2. **Variability in Results**: Much of the variability in previous research results is attributed to small sample sizes rather than unreliable measurement of job satisfaction and performance.
3. **Research Design Characteristics**: Nine research design characteristics are only modestly related to the magnitude of the satisfaction-performance correlation.
4. **Methodological Considerations**: The study discusses the impact of various methodological factors, such as the nature of the sample, measurement techniques, and the use of self-reports versus other sources of data.
5. **Statistical Artifacts**: The study corrects for statistical artifacts such as sampling error and measurement unreliability, reducing the variance in the distribution of observed correlations.
6. **Time Trends**: There were no significant differences in the magnitude of satisfaction-performance correlations over four time periods, suggesting that recent advancements in measurement and design have not significantly improved the relationship.

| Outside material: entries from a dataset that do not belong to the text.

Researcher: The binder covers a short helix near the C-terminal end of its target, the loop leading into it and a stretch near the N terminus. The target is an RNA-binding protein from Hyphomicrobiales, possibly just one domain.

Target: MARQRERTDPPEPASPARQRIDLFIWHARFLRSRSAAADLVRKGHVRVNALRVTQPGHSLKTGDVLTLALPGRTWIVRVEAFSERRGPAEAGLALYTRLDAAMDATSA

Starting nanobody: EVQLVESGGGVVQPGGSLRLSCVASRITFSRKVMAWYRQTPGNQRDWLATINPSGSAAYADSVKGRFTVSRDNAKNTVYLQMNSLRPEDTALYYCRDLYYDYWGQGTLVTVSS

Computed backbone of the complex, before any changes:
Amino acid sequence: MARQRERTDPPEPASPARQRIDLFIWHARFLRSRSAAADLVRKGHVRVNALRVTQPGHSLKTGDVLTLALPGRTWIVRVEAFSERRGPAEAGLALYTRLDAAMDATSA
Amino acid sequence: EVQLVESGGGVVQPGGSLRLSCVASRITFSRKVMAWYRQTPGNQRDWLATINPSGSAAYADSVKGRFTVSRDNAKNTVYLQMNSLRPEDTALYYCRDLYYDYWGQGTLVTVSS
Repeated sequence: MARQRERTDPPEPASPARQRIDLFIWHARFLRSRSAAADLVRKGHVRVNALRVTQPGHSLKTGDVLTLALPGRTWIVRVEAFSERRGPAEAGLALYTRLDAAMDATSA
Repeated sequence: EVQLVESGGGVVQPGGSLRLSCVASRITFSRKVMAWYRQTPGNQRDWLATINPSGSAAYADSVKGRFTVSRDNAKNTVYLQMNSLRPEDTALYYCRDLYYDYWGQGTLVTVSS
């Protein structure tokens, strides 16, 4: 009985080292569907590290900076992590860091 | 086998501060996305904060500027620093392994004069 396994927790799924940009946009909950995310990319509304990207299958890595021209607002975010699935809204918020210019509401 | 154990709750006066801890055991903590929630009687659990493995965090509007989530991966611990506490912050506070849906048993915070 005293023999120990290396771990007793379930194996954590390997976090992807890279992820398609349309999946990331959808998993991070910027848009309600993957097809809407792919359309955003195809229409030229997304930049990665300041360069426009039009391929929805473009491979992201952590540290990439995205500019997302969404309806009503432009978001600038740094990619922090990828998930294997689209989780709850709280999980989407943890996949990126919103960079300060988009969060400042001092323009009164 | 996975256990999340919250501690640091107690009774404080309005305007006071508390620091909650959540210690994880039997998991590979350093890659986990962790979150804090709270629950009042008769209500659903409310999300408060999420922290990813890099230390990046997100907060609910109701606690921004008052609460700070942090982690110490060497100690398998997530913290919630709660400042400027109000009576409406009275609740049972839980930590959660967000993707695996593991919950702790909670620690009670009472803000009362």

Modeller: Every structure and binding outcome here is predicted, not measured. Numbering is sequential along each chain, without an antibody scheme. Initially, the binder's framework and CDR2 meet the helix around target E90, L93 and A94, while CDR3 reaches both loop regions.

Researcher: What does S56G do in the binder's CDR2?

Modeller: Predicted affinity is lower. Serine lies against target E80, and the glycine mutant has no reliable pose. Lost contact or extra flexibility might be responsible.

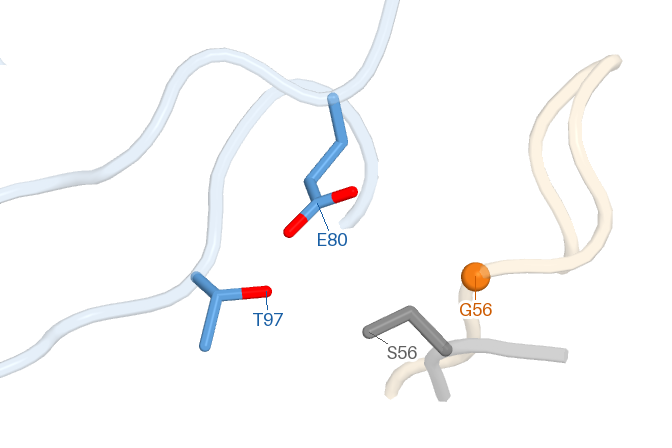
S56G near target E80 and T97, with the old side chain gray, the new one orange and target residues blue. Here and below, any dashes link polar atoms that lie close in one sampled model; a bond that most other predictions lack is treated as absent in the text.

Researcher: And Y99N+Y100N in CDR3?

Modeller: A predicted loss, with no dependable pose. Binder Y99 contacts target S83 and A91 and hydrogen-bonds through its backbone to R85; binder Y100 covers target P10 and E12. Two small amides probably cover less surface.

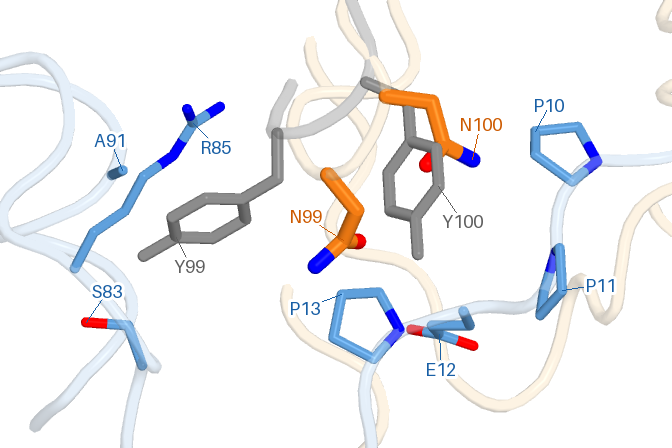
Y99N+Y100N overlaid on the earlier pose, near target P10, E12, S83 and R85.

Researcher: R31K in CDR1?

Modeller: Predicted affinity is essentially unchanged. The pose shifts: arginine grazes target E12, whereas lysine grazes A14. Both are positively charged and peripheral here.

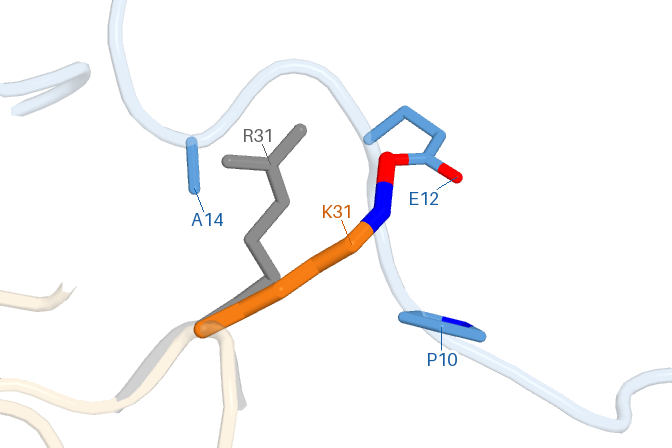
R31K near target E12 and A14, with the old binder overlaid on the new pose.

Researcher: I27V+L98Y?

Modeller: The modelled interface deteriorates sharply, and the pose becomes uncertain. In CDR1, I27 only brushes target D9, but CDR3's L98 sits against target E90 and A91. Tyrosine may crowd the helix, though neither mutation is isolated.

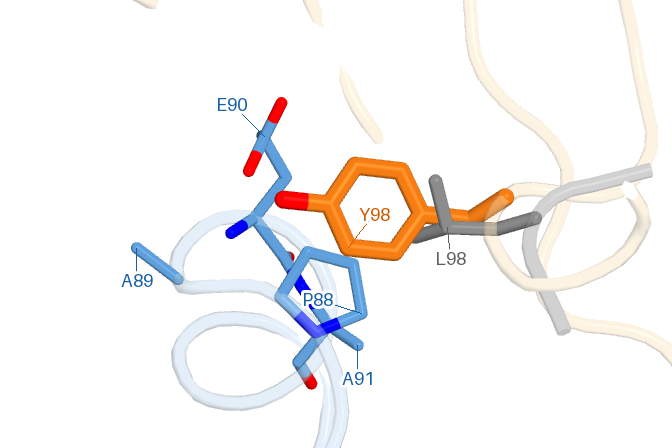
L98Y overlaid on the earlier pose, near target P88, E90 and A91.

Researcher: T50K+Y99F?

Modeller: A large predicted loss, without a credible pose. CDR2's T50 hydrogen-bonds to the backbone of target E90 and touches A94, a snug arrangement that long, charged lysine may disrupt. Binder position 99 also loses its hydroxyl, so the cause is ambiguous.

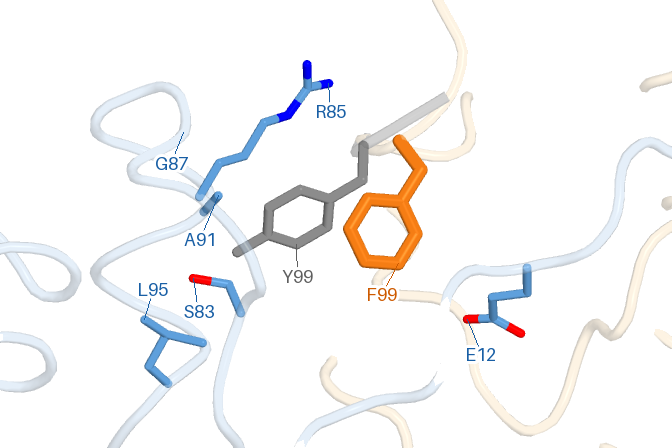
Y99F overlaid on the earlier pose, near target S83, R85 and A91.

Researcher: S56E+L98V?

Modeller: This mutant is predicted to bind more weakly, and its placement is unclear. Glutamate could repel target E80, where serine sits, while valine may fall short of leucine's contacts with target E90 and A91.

7. **Moderating Factors**: The nine study characteristics only account for a small portion of the variance in satisfaction-performance correlations, indicating that other factors may play a more significant role in the observed relationships.
The article concludes by discussing the implications of these findings for both substantive and research practices, emphasizing the need for further exploration of other potential moderators and the importance of larger sample sizes and more rigorous measurement techniques.The article "Job Satisfaction and Job Performance: A Meta-Analysis" by Michelle T. Iaffaldano and Paul M. Muchinsky examines the relationship between job satisfaction and job performance through a meta-analytic approach. The study aims to integrate existing research and provide a more precise estimate of the true population correlation between these two variables. Key findings include:
1. **Low Correlation**: The best estimate of the true population correlation between job satisfaction and job performance is relatively low at .17.
2. **Variability in Results**: Much of the variability in previous research results is attributed to small sample sizes rather than unreliable measurement of job satisfaction and performance.
3. **Research Design Characteristics**: Nine research design characteristics are only modestly related to the magnitude of the satisfaction-performance correlation.
4. **Methodological Considerations**: The study discusses the impact of various methodological factors, such as the nature of the sample, measurement techniques, and the use of self-reports versus other sources of data.
5. **Statistical Artifacts**: The study corrects for statistical artifacts such as sampling error and measurement unreliability, reducing the variance in the distribution of observed correlations.
6. **Time Trends**: There were no significant differences in the magnitude of satisfaction-performance correlations over four time periods, suggesting that recent advancements in measurement and design have not significantly improved the relationship.
7. **Moderating Factors**: The nine study characteristics only account for a small portion of the variance in satisfaction-performance correlations, indicating that other factors may play a more significant role in the observed relationships.
The article concludes by discussing the implications of these findings for both substantive and research practices, emphasizing the need for further exploration of other potential moderators and the importance of larger sample sizes and more rigorous measurement techniques.